Investors urge UK government to promote sustainable food systems

News Team, 16/07/2021

A coalition of investors led by Rathbone Greenbank Investments (Greenbank) are demanding the UK government creates a food system that promotes health and wellbeing for the entire population, while preserving environmental systems.

Greenbank is responding to the National Food Strategy’s recommendations for promoting a healthier and more sustainable food system in the UK, and wants the government to demonstrate clear leadership and ambition in its response to what it perceives as a major social and environmental challenge.

As part of its ongoing work on food sustainability and nutrition, Greenbank is leading the group which represents a total of £2.8 trillion in assets under management or under advice and includes Aviva Investors, EOS at Federated Hermes (on behalf of its stewardship clients) and Newton Investment Management.

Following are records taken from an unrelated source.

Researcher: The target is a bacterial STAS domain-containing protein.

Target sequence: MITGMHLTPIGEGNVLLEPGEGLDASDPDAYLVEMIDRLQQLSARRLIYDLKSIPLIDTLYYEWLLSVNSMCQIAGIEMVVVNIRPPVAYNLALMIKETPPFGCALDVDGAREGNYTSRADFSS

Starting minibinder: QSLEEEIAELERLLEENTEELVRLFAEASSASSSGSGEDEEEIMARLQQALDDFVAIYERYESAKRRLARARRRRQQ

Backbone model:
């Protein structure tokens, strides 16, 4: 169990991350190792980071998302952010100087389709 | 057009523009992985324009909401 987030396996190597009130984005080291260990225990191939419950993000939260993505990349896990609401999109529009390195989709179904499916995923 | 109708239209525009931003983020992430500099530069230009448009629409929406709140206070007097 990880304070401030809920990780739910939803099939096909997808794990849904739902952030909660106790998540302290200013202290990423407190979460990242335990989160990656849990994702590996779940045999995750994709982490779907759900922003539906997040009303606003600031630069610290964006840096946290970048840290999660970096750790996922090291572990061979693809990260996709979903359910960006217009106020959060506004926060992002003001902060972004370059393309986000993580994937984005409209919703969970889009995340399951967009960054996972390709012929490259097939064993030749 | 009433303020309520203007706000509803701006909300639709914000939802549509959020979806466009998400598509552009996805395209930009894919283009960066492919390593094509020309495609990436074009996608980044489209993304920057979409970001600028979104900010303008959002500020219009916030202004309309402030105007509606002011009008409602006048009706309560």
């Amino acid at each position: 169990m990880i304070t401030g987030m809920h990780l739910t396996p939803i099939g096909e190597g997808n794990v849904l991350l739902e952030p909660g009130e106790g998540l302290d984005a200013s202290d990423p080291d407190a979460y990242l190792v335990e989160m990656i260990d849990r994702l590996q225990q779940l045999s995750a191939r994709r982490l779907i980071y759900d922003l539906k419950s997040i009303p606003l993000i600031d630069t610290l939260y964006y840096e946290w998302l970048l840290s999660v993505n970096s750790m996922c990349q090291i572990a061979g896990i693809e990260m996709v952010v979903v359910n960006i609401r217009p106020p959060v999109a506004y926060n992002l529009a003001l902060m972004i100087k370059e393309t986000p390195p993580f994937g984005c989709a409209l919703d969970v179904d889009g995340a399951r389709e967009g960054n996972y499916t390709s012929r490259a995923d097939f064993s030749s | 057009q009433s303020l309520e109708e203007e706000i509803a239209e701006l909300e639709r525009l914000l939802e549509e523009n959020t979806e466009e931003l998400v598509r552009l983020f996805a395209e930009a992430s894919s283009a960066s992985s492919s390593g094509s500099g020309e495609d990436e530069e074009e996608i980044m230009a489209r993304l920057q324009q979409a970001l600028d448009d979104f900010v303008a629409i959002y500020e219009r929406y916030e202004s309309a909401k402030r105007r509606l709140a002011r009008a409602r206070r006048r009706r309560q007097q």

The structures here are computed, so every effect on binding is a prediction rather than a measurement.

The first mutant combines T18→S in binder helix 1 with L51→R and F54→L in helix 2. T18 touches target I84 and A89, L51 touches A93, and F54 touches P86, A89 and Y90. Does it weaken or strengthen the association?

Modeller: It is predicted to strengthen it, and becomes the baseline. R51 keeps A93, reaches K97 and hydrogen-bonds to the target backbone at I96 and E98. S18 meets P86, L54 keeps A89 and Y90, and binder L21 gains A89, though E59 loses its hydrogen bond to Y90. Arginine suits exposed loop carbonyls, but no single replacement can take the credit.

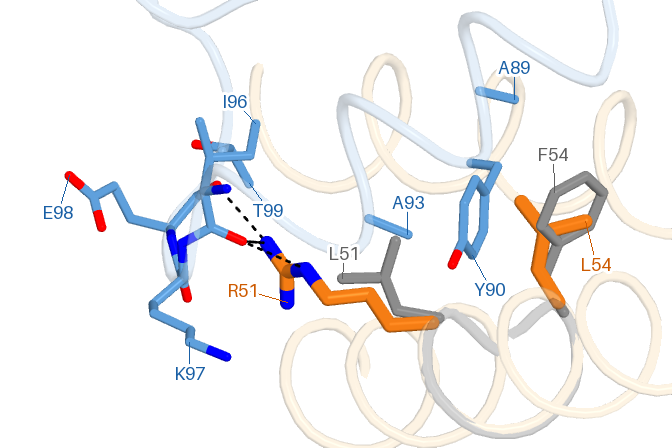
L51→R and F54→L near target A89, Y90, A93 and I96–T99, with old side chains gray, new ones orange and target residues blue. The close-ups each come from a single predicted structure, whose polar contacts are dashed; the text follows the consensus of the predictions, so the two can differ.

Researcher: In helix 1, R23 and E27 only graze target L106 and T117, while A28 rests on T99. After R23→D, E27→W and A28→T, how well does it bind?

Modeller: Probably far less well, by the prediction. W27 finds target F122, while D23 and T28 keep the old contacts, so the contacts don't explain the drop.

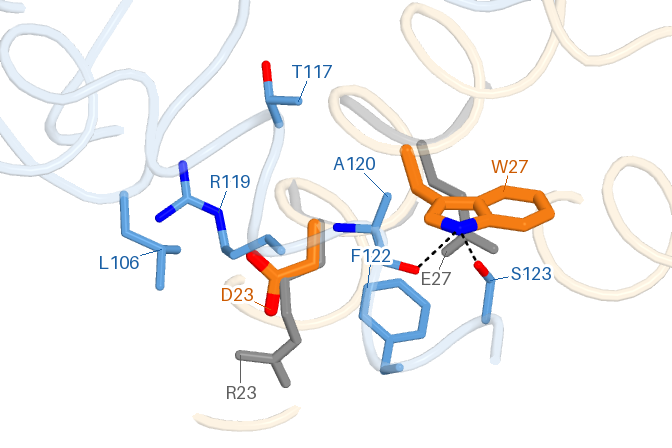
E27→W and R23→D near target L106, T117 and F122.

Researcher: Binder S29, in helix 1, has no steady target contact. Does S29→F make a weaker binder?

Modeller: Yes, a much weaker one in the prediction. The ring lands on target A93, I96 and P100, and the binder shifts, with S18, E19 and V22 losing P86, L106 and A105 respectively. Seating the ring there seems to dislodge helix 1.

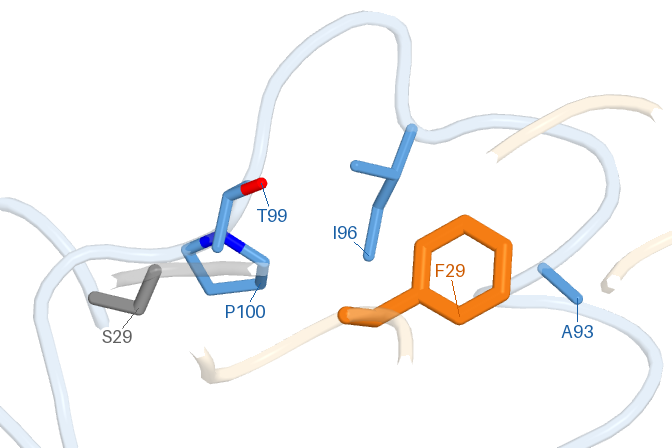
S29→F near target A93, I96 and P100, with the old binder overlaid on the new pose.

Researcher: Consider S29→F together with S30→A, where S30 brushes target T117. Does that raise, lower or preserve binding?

Specifically, the group urges the government to implement clear and consistent mandatory reporting requirements for companies in the food sector. It also wants the government to consider the full range of regulatory tools at its disposal. This includes fiscal interventions and enhanced regulation - to promote sustainability in the food system, focusing in particular on internalising the externalities currently borne by the environment and society.

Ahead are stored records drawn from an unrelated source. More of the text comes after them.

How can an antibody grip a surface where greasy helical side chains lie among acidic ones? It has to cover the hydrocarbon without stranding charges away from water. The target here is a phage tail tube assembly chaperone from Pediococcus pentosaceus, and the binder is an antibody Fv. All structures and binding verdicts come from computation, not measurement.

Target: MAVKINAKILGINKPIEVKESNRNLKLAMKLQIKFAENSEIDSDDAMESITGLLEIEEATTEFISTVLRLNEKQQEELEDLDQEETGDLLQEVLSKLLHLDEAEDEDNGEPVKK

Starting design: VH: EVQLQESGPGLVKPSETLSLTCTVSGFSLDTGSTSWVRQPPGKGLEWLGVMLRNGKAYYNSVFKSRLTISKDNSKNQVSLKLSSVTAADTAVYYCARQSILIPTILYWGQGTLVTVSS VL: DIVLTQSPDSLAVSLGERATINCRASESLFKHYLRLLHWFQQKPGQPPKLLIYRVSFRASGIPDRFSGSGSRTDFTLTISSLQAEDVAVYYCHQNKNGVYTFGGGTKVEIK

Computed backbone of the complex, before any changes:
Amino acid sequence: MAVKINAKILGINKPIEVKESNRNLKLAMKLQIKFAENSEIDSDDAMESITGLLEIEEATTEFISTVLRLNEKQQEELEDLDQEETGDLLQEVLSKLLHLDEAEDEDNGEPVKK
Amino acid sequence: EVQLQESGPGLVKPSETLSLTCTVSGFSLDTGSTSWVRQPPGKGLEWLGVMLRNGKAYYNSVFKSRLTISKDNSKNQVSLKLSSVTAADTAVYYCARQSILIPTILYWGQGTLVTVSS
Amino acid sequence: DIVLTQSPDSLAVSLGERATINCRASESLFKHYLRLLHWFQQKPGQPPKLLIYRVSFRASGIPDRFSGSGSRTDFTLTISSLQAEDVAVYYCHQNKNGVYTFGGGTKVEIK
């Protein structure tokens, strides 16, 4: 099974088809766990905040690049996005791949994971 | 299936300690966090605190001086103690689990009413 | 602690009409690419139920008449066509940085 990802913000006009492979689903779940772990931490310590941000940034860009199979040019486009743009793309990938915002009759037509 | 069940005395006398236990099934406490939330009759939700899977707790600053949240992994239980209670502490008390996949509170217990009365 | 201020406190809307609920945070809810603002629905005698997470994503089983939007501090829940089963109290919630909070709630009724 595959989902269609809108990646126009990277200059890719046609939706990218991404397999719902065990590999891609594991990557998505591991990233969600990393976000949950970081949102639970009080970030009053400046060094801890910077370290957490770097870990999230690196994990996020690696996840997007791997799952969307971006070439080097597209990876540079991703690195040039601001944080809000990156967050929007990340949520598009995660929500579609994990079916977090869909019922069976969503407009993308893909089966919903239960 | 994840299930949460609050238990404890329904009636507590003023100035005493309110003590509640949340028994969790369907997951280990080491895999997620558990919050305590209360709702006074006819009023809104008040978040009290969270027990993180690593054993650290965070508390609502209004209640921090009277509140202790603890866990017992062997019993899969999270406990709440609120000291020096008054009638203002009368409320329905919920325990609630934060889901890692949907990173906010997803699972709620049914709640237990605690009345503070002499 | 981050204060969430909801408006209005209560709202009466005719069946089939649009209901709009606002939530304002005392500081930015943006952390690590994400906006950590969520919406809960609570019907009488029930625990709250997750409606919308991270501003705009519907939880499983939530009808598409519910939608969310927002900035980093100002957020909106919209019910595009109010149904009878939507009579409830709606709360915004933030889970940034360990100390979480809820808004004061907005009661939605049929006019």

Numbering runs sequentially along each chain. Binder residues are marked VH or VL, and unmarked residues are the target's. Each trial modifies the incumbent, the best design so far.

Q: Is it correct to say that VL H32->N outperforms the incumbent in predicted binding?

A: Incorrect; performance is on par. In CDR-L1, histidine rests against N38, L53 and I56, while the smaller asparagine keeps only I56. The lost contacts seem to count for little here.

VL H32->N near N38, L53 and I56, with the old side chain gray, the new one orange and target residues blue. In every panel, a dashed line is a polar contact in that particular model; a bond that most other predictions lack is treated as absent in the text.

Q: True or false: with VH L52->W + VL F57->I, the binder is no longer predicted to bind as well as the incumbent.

Commissioned by then Defra Secretary of State, Michael Gove, in 2019, the National Food Strategy is the first independent review of the of the UK’s food system in 75 years. It recognises that the food system is currently delivering poor health and environmental outcomes and sets out a series of recommendations covering the entire system from farm to fork.

Kate Elliot, head of ethical, sustainable and impact research at Greenbank, comments: “The food system is a major driver of climate change and biodiversity loss. At the same time, the incidence of overweight and obesity – a key risk factor in cases of severe Covid-19 – is rising across the world and awareness is growing of labour rights concerns in global food chains. These sustainability challenges present severe risks to the way in which the world produces, processes and consumes food. It’s clear that the food system in its current state is unsustainable and ambitious action is needed to realign it to work for people and planet.”

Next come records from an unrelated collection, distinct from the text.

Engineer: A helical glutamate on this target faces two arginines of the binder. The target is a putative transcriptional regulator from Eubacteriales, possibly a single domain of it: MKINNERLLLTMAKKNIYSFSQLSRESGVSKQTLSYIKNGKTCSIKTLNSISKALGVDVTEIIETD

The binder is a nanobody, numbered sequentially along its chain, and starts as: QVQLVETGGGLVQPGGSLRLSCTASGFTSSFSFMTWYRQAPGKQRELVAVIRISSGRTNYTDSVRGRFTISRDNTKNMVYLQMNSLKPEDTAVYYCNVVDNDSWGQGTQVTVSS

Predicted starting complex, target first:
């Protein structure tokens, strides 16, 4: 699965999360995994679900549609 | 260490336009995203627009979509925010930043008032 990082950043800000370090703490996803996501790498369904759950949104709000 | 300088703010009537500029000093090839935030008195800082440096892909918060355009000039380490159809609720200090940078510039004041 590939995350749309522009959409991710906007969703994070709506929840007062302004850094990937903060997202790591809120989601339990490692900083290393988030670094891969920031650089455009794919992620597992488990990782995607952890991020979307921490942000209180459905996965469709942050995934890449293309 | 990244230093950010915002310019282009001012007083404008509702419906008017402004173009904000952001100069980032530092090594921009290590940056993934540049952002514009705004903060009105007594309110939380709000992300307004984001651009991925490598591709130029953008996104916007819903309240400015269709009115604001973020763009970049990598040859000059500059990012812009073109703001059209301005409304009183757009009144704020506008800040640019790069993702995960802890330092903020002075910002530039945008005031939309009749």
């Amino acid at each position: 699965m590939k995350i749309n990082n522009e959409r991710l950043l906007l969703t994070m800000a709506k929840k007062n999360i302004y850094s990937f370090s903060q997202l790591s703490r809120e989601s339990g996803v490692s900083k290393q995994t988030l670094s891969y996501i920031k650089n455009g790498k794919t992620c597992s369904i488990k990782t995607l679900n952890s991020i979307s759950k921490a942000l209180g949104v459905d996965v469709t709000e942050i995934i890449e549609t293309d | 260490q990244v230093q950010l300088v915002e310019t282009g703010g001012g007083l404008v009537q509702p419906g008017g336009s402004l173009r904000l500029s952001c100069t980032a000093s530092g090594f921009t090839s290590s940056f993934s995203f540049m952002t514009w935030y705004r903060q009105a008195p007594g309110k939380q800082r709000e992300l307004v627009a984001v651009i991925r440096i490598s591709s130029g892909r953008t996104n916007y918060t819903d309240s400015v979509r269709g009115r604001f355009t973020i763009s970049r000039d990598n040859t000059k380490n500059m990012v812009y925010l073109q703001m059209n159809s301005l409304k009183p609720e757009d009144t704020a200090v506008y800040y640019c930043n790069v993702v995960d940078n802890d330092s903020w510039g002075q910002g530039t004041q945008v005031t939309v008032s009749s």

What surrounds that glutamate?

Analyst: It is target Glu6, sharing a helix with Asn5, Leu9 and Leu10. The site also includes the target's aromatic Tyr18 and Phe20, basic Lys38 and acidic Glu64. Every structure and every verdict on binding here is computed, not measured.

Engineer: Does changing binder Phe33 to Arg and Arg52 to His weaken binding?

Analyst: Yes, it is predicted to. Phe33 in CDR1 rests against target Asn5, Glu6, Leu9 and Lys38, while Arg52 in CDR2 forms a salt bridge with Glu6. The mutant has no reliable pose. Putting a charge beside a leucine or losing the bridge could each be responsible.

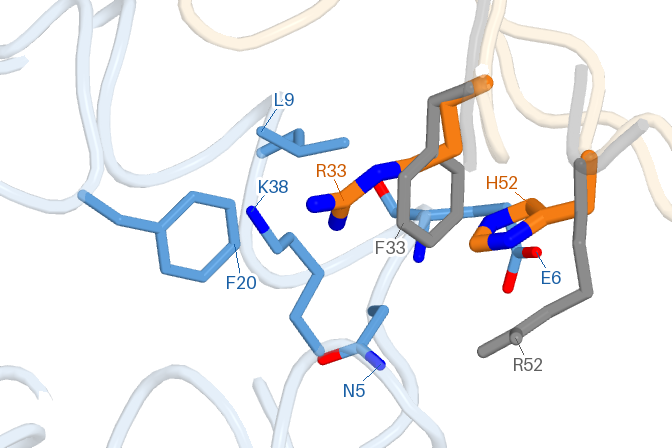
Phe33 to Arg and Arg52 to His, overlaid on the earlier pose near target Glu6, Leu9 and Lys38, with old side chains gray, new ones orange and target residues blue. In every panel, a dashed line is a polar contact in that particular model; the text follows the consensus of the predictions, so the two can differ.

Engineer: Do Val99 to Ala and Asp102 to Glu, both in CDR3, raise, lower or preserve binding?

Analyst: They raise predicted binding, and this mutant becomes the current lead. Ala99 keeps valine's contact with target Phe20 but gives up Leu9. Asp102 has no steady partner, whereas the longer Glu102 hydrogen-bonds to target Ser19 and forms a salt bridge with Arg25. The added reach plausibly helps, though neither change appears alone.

Commenting on the situation for investors, she explained: “A key challenge for investors has been the lack of consistent, high quality and meaningful information on the nutrition and environmental performance of companies within the food sector. While there are examples of good practice in individual disclosures, a lack of common metrics means investors are often comparing apples and pears and we are limited in our ability to direct capital toward the companies which are taking a proactive and leading approach to sustainability issues. We therefore welcome the recommendation of clear and consistent mandatory reporting requirements for companies in the food sector.”

Senior ESI researcher at Rathbone Greenbank Investments, Sophie Lawrence, added: “The National Food Strategy represents a once in a lifetime opportunity to embed health and sustainability at the core of the UK’s food system. The strategy touches on many of the most critical sustainability challenges that the world is facing, including climate change, biodiversity loss and obesity. It is vital that the UK government responds to the strategy’s recommendations with the high level of ambition and urgency that these issues demand.”